Reading "The Strange Nation of Rafael Mendes" is like riding with a friend who drives recklessly. The novel lurches forward unexpectedly, jumping from fact to fantasy, passing on hills, taking hairpin turns with history and dangerously skirting precipices separating the plausible from the absurd. It's a frustrating experience at times, but exhilarating and ultimately rewarding.

Rafael Mendes learns that the prophet Jonah and the Spanish physician-philosopher Moses Maimonides were among his ancestors.

Scliar utilizes his medical expertise to portray Maimonides, who, in later life, became the personal physician to an Arab sultan. During a routine physical checkup, Maimonides questions the ruler about his dietary habits and bowel movements. He is pleased to see that "his patient's mucous membranes are pink and moist, that there is no furring on his tongue and that his pulse is regular."

Maimonides eventually becomes bored with his job and longs to return to attending to more than one patient. He stays awake at night, pondering ultimate questions and tinkering with his philosophical theories. His restlessness disturbs his wife. "Go to bed," she says. "It's late, you'll have to be in your office tomorrow."

There is a touch of Woody Allen there.

Eventually, Maimonides' offspring migrate to Portugal and adopt the name Mendes.
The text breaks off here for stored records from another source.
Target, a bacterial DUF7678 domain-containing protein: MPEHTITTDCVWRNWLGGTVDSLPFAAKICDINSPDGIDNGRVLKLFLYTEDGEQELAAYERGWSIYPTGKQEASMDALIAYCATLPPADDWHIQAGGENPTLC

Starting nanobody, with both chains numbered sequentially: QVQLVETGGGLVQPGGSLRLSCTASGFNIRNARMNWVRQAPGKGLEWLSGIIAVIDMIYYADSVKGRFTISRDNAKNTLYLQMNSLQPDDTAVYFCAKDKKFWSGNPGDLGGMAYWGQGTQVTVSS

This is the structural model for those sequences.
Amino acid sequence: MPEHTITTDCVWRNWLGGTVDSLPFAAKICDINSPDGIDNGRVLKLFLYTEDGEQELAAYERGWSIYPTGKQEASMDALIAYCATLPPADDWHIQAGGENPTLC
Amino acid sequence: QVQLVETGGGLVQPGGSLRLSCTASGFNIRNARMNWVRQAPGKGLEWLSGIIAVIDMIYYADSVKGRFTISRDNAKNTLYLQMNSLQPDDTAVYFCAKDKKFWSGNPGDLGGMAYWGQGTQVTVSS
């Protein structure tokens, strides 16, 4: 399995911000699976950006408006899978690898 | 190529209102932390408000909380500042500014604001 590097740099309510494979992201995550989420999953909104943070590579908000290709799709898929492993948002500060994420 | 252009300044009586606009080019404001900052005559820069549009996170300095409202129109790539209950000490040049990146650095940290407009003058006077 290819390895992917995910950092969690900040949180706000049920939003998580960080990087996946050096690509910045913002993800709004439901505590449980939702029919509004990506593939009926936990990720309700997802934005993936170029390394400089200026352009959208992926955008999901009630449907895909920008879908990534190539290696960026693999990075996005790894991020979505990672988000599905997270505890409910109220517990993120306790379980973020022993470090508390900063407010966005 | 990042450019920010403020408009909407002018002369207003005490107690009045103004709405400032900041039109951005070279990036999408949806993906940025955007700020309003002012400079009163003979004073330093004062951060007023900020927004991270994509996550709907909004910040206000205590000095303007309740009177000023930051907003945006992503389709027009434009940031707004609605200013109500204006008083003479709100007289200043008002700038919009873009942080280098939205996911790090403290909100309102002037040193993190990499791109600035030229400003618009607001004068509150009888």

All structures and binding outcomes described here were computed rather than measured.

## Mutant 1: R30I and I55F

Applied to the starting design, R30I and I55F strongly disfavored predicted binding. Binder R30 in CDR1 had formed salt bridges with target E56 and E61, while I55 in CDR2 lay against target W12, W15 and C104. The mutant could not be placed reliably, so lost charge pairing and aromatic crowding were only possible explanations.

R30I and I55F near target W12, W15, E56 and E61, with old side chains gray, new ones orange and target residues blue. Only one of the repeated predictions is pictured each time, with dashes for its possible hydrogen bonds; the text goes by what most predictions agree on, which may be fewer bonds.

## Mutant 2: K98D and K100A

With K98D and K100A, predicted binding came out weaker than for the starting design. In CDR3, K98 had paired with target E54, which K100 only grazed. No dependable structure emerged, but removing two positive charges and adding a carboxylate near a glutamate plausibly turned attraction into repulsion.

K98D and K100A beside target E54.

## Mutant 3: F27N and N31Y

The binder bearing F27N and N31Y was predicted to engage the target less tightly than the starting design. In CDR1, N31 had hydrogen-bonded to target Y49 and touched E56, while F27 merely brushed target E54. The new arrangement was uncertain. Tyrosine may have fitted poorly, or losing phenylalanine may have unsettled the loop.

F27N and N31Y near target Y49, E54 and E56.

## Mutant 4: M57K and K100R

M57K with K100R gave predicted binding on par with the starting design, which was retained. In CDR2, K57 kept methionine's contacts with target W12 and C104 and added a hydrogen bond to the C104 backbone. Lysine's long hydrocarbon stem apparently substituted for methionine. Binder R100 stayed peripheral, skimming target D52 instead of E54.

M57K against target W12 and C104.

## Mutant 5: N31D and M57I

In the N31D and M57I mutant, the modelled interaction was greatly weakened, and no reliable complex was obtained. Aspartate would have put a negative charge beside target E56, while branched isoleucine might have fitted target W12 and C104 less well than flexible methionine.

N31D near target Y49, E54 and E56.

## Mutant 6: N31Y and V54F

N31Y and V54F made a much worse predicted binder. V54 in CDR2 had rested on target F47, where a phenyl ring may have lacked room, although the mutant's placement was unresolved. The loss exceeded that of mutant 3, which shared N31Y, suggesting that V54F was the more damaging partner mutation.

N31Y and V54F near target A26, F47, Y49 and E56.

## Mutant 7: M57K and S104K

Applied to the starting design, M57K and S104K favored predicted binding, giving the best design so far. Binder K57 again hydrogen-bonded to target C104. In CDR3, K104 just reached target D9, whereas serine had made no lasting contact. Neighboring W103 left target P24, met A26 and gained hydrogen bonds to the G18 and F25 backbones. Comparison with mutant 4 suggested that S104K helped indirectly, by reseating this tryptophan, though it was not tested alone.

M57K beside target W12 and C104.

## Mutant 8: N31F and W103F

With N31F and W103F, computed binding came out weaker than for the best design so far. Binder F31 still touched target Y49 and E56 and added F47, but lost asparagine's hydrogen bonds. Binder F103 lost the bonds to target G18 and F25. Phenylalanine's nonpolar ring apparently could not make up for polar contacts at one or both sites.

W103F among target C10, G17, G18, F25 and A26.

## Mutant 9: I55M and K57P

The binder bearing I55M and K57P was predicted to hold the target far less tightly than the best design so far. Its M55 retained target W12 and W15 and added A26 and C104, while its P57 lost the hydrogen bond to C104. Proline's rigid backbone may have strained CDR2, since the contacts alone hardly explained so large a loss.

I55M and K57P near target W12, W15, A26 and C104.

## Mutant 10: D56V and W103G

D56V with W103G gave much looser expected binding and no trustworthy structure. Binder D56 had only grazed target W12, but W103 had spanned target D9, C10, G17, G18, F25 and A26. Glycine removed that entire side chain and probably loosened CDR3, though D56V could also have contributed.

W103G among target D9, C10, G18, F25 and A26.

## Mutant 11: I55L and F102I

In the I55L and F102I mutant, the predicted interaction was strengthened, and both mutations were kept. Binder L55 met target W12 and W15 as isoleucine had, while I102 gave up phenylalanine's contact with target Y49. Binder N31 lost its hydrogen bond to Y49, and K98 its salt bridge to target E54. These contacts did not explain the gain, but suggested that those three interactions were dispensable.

His son becomes a map maker for Christopher Columbus. His grandson, Rafael Mendes, is tortured by representatives of the Holy Inquisition for being a "crypto-Jew." The torture scenes are full of sardonic humor, reminiscent of Mel Brooks' spoof, "The History of the World, Part II."
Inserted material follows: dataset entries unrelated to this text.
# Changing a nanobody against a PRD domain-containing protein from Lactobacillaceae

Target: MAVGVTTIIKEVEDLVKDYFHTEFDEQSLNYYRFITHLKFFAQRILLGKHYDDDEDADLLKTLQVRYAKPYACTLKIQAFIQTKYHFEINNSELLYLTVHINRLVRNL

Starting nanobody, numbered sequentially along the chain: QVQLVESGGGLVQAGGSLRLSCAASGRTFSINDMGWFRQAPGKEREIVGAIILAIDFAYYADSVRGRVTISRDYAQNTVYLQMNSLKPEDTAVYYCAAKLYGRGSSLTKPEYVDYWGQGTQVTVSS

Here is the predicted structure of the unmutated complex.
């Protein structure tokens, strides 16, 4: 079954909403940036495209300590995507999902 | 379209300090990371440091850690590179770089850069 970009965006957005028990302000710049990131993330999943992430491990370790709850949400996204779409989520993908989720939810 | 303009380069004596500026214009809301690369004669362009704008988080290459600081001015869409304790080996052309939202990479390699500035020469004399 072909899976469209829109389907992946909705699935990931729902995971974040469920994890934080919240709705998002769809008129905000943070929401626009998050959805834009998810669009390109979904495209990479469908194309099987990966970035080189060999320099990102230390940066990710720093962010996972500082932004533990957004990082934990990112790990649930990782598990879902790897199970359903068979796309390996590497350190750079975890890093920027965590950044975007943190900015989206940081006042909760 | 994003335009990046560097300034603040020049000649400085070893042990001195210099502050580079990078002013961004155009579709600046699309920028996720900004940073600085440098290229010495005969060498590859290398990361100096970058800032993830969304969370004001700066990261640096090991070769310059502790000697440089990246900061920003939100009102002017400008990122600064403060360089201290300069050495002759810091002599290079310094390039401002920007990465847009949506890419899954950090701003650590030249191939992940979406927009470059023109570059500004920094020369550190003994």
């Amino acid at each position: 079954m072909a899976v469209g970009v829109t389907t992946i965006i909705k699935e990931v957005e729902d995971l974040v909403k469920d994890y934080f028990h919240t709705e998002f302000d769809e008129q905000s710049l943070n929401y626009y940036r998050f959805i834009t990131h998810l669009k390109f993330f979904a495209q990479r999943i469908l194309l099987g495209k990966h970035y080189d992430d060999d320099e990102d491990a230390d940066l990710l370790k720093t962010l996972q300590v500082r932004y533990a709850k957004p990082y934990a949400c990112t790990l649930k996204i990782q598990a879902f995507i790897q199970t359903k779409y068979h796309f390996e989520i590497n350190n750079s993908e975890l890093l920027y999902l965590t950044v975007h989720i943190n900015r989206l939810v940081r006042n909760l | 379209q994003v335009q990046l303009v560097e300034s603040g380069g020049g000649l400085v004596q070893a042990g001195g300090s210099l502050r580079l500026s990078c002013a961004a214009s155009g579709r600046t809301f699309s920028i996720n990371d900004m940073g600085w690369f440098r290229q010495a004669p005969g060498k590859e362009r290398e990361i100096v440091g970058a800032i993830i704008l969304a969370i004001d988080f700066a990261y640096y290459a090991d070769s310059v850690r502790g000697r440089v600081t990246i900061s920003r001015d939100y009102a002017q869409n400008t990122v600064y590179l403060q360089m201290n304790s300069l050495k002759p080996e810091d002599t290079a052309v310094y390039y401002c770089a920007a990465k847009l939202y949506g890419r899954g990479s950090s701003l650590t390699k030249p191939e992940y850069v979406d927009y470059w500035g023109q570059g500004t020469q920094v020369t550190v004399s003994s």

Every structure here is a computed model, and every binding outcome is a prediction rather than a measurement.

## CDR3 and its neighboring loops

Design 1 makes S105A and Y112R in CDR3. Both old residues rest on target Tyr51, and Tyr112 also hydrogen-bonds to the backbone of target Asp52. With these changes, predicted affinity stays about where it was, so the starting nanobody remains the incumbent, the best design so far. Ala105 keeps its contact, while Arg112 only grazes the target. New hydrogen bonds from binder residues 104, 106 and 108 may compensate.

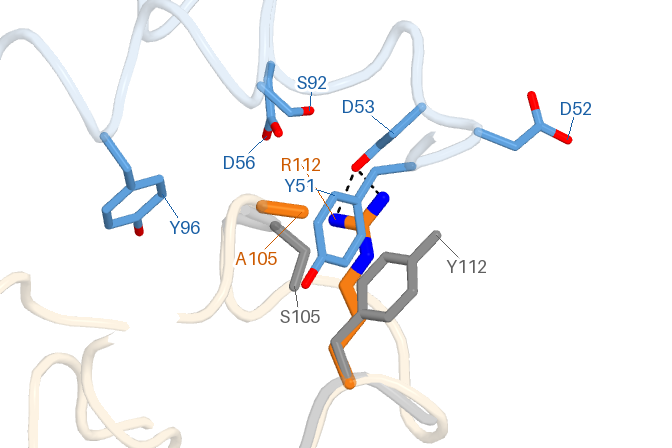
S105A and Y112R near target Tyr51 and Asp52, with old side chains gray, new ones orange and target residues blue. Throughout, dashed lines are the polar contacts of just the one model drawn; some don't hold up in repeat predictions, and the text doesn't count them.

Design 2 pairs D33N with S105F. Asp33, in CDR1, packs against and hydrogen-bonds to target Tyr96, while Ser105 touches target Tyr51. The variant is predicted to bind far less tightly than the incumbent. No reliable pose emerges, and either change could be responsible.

The prisoner who previously occupied Rafael's cell had gone mad. Just before being taken to the stake to be burned, he turned to the judges and said, "Kindly Christians. I thank you for having lit this fire to warm me up. That's what I really needed. I have arthritis and the cold is bad for me." He warmed his hands and was seized and thrown into the fire.

Rafael miraculously avoids being burned at the stake. He stows away on a ship bound for Brazil and escapes death during a shipboard mutiny by jumping overboard and swimming ashore to his new homeland.
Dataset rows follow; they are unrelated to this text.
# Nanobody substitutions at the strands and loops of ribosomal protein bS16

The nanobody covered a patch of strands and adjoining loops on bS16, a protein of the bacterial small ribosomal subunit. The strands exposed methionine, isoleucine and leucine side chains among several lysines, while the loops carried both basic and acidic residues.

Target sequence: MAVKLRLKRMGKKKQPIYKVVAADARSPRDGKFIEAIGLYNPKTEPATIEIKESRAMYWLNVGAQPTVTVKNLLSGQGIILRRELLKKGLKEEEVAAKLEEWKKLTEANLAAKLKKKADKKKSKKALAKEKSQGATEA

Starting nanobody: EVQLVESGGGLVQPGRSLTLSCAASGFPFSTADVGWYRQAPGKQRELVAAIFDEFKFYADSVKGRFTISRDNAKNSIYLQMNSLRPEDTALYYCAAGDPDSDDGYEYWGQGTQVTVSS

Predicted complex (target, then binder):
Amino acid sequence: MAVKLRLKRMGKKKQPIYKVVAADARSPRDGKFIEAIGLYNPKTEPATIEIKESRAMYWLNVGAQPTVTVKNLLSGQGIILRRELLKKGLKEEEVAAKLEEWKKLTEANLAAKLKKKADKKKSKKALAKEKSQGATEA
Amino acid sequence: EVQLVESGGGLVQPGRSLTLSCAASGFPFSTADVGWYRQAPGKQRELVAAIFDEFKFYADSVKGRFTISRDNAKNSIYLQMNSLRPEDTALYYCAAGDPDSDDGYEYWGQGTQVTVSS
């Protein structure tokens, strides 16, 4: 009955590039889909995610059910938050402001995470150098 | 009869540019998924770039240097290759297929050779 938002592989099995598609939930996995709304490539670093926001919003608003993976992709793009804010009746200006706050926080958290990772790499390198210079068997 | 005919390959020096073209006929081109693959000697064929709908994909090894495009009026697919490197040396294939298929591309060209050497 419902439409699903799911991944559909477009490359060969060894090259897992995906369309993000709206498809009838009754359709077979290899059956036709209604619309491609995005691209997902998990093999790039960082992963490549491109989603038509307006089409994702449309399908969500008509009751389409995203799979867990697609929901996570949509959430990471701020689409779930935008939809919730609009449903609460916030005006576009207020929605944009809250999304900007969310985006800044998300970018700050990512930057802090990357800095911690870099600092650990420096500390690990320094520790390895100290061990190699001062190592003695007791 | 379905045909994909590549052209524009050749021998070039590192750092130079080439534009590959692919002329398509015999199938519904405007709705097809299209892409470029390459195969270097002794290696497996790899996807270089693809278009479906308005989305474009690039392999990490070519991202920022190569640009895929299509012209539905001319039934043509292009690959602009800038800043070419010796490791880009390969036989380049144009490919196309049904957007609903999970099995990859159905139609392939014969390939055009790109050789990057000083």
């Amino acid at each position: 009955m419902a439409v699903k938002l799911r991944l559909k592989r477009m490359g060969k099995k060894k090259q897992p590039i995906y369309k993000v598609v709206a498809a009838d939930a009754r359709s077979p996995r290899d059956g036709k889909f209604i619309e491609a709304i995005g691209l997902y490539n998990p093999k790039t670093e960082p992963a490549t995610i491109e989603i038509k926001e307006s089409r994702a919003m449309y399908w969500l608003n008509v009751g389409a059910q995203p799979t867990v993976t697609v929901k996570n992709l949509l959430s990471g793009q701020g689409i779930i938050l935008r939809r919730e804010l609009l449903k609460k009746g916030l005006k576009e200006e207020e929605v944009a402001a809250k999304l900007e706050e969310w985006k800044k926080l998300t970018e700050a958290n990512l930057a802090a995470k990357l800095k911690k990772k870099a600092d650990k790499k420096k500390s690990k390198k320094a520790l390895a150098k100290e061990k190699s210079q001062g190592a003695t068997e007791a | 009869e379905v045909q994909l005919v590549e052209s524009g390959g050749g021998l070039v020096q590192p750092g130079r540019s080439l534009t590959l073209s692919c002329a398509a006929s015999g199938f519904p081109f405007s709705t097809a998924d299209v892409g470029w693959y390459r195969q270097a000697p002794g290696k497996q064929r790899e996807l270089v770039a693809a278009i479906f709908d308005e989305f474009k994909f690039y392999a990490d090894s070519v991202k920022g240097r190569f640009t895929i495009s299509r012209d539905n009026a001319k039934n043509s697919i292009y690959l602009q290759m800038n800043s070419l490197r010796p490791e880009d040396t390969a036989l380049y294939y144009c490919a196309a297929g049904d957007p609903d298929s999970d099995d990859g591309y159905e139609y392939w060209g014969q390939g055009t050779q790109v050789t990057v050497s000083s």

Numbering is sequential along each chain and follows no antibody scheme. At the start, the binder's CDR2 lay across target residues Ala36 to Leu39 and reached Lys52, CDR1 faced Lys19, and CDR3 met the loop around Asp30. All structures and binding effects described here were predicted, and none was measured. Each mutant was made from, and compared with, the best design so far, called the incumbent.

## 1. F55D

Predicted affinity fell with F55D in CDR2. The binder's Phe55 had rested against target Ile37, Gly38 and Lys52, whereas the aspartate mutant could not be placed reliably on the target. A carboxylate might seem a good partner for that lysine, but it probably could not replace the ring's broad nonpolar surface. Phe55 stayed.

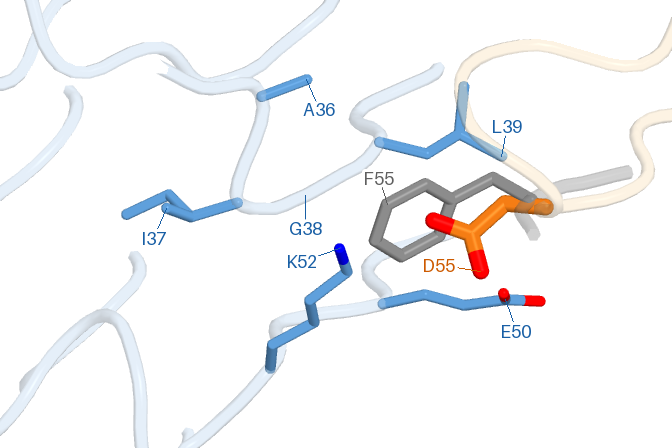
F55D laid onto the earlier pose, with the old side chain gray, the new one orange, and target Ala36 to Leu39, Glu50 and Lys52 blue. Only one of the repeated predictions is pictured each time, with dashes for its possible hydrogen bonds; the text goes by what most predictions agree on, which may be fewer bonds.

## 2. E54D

There his sons and grandsons and great-grandsons, all named Rafael Mendes, mingle with other Jewish immigrants--schemers, fortune hunters, social reformers, scientists and dentists.

In "The Strange Nation of Rafael Mendes," as in his other writings, Scliar explores contradictions, dualisms and polarities to understand the state of being Jewish, a state which the Brazilian critic Anatol Rosenfeld calls "between two worlds."

Scliar also uses myth and fable to articulate a multidimensional image of the Jew's--of every person's--struggle with life and identity. He once told a reporter from the Brazilian newspaper O Globo that his relationship with Judaism was dialectical. "Judaism itself is dialectical," he said. "Within it there is a Marx and a Rothschild, the philosopher Martin Buber and the gangster Meyer Lanski."

Those very contradictions, said Scliar, "exasperate the anti-Semites who are confused when they see their well constructed stereotypes collapse."

A number of plot twists occur before Rafael Mendes, the Sao Paulo businessman, comes to realize he is Jewish and that the faces that appear to him in a dream, including those of Jonah, Maimonides and all the men named Rafael Mendes, are him. And he is all of them.

"The Strange Nation of Rafael Mendes" has its limitations--a superfluity of characters and subplots, an overuse of the deus ex machina device to extricate heroes and anti-heroes from the jaws of annihilation, and transitions that bulge and burst at the seams. But Scliar is a wonderful, imaginative writer, and his message--individual and group identity--is an urgent one for all, regardless of racial, religious or ethnic origins.